A simple method was developed and tested to synthesize hierarchical ZSM-5 zeolites using tetrapropylammonium hydroxide as a sole structure directing agent to generate intercrystalline mesopores. XRD analysis confirmed the formation of ZSM-5 zeolites. SEM and TEM imaging analyses revealed the presence of hierarchical structure, formed by self-assembly of highly crystalline, nanosized primary particles. Solid-state MAS NMR analysis showed the vast majority of Al atoms were tetrahedrally incorporated with Si atoms in the zeolite framework. N2 physisorption studies indicated that the mesopores of an average pore size of 30 nm were created in the hierarchical ZSM-5 zeolites with an abundance of micropores.
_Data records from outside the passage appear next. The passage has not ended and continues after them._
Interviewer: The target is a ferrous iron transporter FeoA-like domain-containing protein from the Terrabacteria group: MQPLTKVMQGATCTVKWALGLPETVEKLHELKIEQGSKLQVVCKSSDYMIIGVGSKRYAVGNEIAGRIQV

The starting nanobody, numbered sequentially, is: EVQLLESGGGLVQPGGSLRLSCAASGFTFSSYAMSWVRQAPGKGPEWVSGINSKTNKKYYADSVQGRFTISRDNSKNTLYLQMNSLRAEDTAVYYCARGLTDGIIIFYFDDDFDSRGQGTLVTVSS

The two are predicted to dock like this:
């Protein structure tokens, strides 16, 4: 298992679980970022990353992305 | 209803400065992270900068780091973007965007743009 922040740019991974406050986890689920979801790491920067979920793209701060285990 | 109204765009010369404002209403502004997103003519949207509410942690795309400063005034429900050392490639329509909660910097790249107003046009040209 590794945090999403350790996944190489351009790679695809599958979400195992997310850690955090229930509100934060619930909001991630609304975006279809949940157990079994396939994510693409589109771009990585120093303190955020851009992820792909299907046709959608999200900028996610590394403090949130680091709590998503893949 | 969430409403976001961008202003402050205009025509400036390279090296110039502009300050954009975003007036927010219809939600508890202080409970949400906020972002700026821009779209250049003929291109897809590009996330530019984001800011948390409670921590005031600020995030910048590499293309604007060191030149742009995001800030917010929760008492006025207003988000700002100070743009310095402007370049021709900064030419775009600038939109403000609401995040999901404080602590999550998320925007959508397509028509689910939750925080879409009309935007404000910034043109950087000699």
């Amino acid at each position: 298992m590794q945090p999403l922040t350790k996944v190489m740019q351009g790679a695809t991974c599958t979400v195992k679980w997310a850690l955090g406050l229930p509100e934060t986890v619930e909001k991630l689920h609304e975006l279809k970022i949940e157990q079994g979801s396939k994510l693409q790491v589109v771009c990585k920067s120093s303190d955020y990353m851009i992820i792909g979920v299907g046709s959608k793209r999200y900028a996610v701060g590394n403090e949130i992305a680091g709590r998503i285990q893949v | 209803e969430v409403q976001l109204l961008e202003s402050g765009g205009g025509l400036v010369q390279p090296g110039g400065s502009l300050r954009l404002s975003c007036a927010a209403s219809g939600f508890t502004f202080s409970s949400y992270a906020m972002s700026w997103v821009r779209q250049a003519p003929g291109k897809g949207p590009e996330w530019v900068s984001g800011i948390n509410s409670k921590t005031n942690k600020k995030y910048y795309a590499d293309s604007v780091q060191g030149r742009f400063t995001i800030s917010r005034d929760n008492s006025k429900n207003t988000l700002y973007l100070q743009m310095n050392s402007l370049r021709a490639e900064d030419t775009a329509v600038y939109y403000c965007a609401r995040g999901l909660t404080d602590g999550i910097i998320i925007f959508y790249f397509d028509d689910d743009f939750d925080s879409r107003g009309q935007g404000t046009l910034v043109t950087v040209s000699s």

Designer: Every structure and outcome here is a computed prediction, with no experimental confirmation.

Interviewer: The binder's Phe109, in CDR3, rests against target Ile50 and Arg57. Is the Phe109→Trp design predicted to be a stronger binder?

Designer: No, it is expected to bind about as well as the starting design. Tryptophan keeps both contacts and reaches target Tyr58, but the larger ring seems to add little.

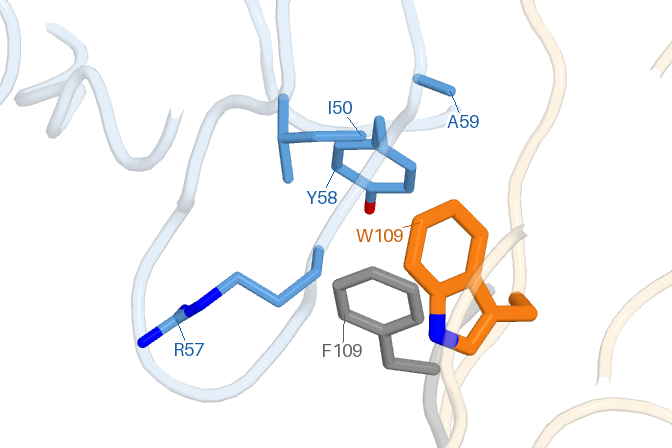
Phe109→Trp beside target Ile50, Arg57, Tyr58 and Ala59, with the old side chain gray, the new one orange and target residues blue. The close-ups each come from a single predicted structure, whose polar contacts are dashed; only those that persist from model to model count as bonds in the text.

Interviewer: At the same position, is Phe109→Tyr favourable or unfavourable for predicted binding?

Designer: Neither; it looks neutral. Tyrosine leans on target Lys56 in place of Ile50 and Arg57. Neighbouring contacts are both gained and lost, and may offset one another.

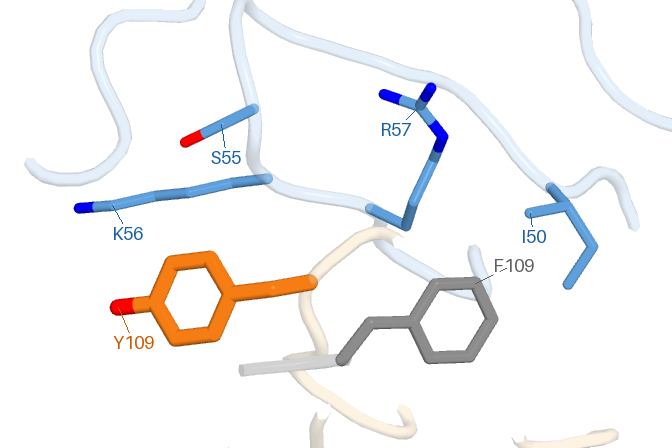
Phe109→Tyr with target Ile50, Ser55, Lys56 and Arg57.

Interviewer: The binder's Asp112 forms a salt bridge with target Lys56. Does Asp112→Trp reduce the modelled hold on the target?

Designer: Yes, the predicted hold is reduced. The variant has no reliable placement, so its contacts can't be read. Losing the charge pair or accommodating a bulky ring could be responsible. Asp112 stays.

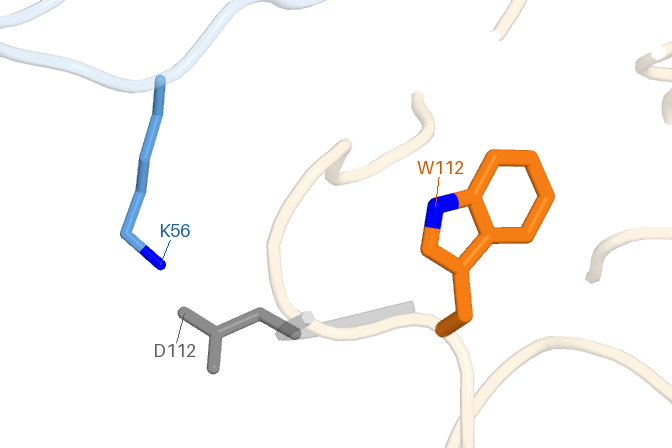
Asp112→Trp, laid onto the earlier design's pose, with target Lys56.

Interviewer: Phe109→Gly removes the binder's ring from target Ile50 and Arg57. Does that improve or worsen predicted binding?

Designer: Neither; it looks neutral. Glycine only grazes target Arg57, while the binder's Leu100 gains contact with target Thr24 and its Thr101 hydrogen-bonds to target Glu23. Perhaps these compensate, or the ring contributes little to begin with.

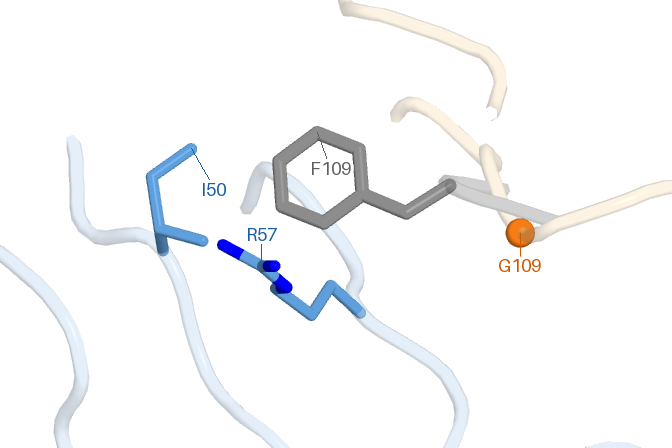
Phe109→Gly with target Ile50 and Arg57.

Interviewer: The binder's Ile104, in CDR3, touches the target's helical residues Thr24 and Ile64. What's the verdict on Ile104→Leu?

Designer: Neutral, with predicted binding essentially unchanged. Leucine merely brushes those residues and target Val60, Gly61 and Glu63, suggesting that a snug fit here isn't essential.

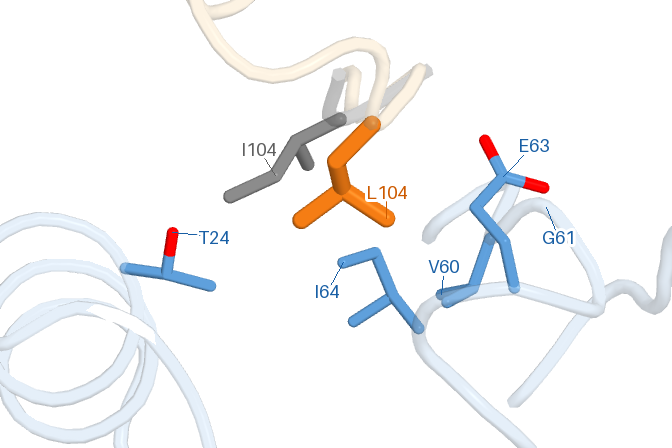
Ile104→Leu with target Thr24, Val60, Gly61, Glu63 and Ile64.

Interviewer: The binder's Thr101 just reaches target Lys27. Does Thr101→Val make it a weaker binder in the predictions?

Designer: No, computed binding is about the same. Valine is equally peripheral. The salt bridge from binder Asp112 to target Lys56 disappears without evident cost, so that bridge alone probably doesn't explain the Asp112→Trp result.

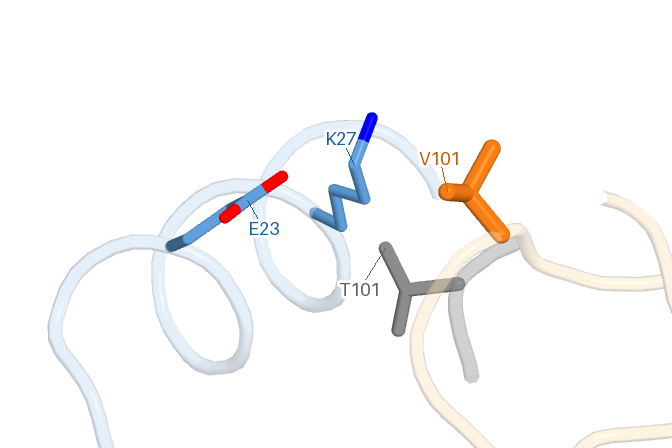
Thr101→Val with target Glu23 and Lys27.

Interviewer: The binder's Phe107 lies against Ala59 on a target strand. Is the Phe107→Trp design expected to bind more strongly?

The performance of these zeolites in catalyzing methanol to gasoline conversion was evaluated using a fixed-bed reactor operating at 350 °C with ca. 16.5% methanol in nitrogen at a total pressure of 1.1 MPa and WHSV of 1.2 h–1. The hierarchical ZSM-5 zeolites exhibited almost 100% methanol conversion and 59% selectivity toward the gasoline range hydrocarbons. The coke formation on the used catalyst was studied using a N2 physisorption technique and a thermogravimetric analyzer. The hierarchical ZSM-5 zeolite showed less than 2% coke formation and deposition over 24 h on stream, much less compared to the conventional ZSM-5 zeolite with nearly 8% carbon deposition under the same reaction conditions.